The plastic aiming/spotting scope is flexible to the point of being useless.
Green laser FTW. And/or mount some cheap Picatinny rail and get a red dot made for .22s.
And the German EQ mount and tripod are pure chinesium.
https://www.cloudynights.com/topic/117633-stiffening-an-aluminum-tripod/#entry1543311Get the tripod solid, and Celestron's equatorials aren't half bad. I've got some 30 minute exposures done with a piggybacked DSLR using their cheap clock drive that came out excellent. Even a couple with a 300mm zoom that had negligible shake and drag, though the 50mm f/1.7 was amazing for light gathering ability.
For cheap refractors, there's a post somewhere on CloudyNights about building a wooden tripod and mount that makes even the department store junk pretty usable. I may still have one that I built for a $5 garage sale 50mm that actually made it worth carrying out to the field. If you put the pivot point right around the eye level of the shortest person using it, it's a lot easier to use too.
And here's a 76mm reflector with a tabletop mount for $50:
https://www.walmart.com/ip/Celestron-21024-FirstScope-Telescope/117145731.25" focuser, so finding quality eyepieces and camera mounts is a lot easier than the tiny department store ones, too.

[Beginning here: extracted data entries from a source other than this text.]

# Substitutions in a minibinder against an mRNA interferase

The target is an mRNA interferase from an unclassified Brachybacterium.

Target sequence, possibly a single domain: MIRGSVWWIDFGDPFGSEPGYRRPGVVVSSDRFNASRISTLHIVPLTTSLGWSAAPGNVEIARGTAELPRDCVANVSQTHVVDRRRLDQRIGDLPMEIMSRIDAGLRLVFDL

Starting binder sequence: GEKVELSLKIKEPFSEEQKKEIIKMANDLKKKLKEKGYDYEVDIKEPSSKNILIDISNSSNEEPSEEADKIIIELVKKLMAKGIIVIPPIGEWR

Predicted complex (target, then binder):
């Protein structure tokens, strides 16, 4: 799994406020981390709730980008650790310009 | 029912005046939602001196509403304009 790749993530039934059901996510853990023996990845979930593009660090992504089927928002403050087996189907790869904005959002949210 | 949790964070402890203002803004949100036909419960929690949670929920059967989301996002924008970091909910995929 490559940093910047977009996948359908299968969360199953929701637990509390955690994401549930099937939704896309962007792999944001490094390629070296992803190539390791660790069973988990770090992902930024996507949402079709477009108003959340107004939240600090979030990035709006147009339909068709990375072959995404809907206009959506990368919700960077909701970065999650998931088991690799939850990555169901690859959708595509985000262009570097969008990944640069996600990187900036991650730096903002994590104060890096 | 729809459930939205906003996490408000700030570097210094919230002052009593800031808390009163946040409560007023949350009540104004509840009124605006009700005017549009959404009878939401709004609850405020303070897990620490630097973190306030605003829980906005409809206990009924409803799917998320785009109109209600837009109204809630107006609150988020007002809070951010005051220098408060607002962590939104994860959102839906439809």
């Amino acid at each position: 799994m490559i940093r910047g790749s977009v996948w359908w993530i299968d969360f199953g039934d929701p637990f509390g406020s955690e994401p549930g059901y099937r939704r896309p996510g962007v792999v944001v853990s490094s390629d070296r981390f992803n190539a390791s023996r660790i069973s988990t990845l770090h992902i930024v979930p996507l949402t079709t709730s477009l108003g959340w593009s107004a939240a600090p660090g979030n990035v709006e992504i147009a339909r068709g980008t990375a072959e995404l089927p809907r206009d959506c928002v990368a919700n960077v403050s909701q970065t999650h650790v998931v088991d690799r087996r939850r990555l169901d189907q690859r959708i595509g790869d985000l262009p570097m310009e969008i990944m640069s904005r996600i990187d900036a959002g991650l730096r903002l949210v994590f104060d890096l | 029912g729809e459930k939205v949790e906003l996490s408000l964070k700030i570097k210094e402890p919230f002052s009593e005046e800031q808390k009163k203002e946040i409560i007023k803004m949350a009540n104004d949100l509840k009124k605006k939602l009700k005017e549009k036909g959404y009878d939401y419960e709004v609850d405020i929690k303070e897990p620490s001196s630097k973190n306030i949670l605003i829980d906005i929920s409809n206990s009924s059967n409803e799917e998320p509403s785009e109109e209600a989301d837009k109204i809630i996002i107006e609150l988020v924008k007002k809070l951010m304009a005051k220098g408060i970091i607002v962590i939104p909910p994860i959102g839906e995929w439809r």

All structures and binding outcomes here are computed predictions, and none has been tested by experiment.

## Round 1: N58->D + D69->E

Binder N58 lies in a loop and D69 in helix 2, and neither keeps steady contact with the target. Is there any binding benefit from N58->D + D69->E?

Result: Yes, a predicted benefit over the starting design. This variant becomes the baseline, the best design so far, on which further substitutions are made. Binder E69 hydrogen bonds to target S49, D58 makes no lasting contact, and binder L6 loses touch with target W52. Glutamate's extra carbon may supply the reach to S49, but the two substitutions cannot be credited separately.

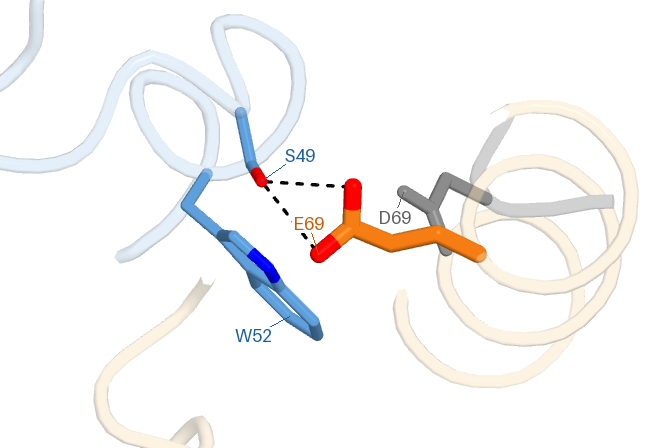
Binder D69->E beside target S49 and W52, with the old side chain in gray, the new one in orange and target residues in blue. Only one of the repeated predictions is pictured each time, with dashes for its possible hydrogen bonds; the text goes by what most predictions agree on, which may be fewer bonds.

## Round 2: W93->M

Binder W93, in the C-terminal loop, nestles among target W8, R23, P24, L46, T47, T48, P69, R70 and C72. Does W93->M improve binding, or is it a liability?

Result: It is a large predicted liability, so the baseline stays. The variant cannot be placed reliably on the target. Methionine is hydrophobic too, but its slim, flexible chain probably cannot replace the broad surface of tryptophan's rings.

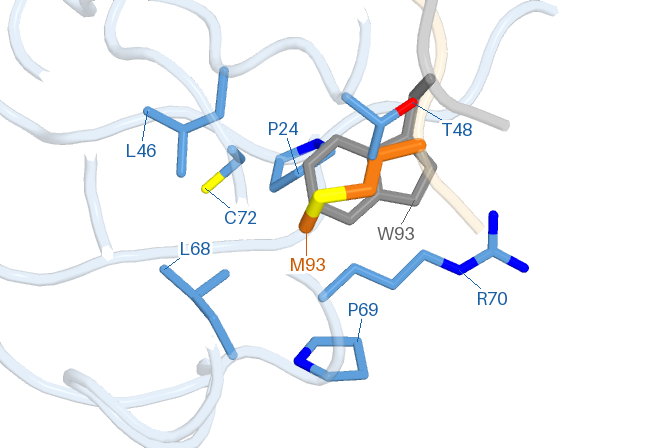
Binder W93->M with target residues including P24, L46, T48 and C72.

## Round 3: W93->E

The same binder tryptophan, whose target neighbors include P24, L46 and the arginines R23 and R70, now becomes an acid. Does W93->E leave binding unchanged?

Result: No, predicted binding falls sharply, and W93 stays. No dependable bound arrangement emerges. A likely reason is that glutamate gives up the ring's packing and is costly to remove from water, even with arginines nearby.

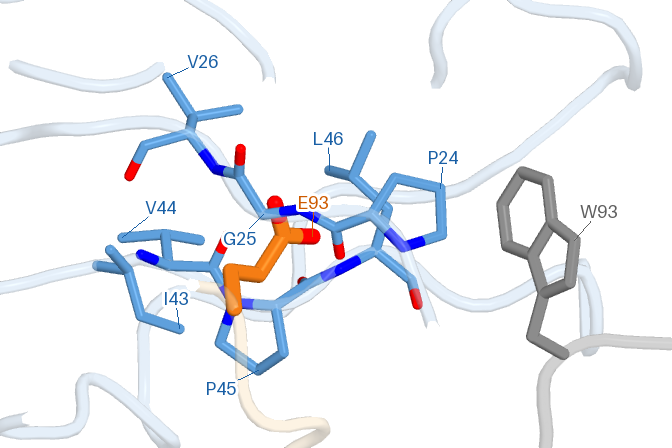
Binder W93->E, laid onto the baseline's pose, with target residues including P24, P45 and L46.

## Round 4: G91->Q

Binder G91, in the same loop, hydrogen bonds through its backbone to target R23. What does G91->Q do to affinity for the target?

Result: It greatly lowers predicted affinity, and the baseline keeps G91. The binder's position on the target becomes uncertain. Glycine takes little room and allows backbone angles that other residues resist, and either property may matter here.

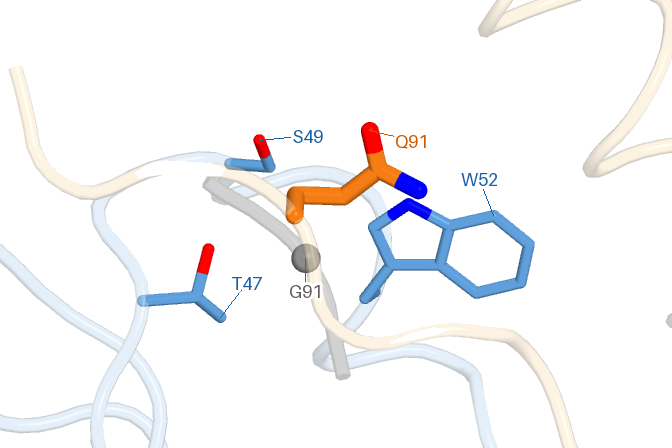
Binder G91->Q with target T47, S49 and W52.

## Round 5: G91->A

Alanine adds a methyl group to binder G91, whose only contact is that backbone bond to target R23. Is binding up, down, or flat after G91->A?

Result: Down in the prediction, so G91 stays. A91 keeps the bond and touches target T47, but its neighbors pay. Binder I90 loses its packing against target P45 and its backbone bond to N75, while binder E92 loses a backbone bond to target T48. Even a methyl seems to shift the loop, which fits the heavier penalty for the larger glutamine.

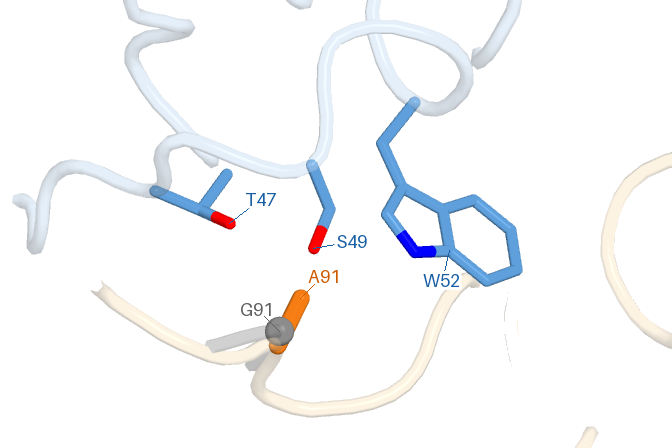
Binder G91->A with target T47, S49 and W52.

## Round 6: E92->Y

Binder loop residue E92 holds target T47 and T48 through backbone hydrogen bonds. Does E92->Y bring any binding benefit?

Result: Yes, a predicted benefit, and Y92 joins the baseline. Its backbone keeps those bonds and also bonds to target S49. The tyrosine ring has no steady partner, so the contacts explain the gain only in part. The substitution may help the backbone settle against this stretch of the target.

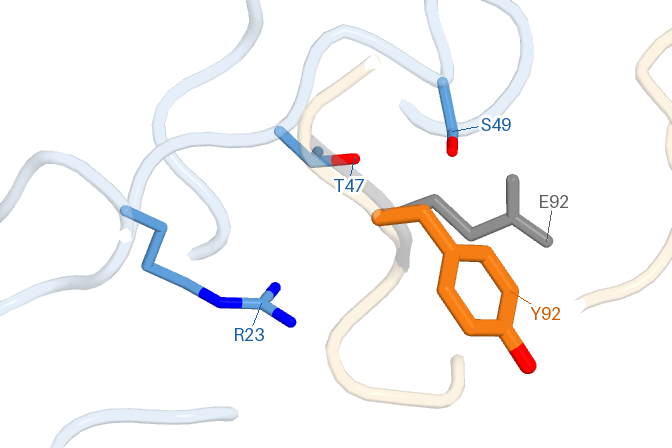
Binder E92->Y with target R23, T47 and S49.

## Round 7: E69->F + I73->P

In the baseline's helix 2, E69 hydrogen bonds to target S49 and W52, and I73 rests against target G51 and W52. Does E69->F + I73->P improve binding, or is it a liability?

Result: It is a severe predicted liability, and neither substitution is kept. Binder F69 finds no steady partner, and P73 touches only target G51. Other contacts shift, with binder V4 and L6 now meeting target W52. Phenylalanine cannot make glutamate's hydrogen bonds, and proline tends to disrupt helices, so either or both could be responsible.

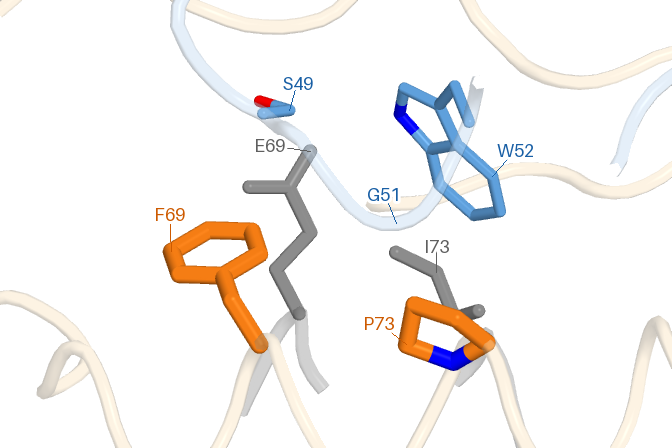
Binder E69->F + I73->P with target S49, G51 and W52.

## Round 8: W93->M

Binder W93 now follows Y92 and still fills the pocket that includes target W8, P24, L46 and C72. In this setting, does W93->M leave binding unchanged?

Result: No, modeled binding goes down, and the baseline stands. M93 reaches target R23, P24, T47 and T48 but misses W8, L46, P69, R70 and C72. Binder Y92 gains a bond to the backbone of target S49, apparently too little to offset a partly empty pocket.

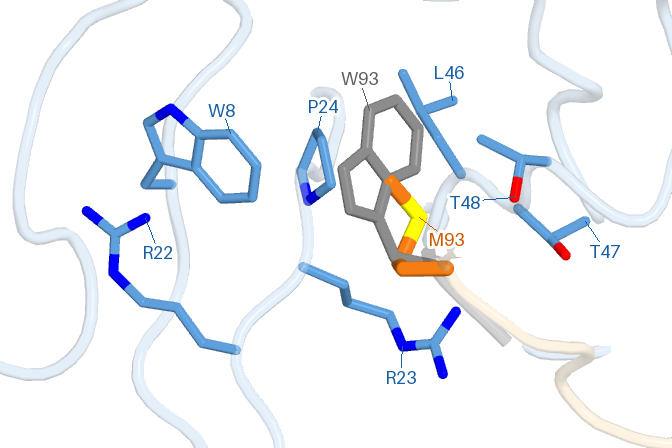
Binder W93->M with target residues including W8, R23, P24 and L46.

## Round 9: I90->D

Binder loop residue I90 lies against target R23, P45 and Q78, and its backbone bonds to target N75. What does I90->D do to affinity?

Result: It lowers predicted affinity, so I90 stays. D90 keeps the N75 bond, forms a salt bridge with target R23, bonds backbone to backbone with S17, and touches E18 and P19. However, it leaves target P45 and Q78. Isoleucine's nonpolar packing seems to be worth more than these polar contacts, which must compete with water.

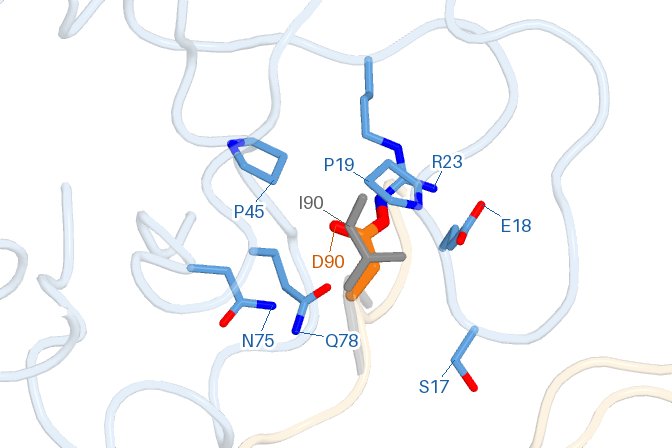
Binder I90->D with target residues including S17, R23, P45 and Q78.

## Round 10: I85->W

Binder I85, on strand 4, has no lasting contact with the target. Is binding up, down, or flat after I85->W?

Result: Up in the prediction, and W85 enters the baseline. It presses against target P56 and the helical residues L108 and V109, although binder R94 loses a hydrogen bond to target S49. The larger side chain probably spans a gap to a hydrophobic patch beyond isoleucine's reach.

Tabletop mounts are, of course, only practical if you have somewhere to put them, but a relatively level car hood will work, and not depending on spindly aluminum legs removes the biggest issue of cheap scopes.
Heck, for that matter, if you run across a good price on a mirror blank and primary cell, the focuser and secondary mount are probably good for building a much larger scope.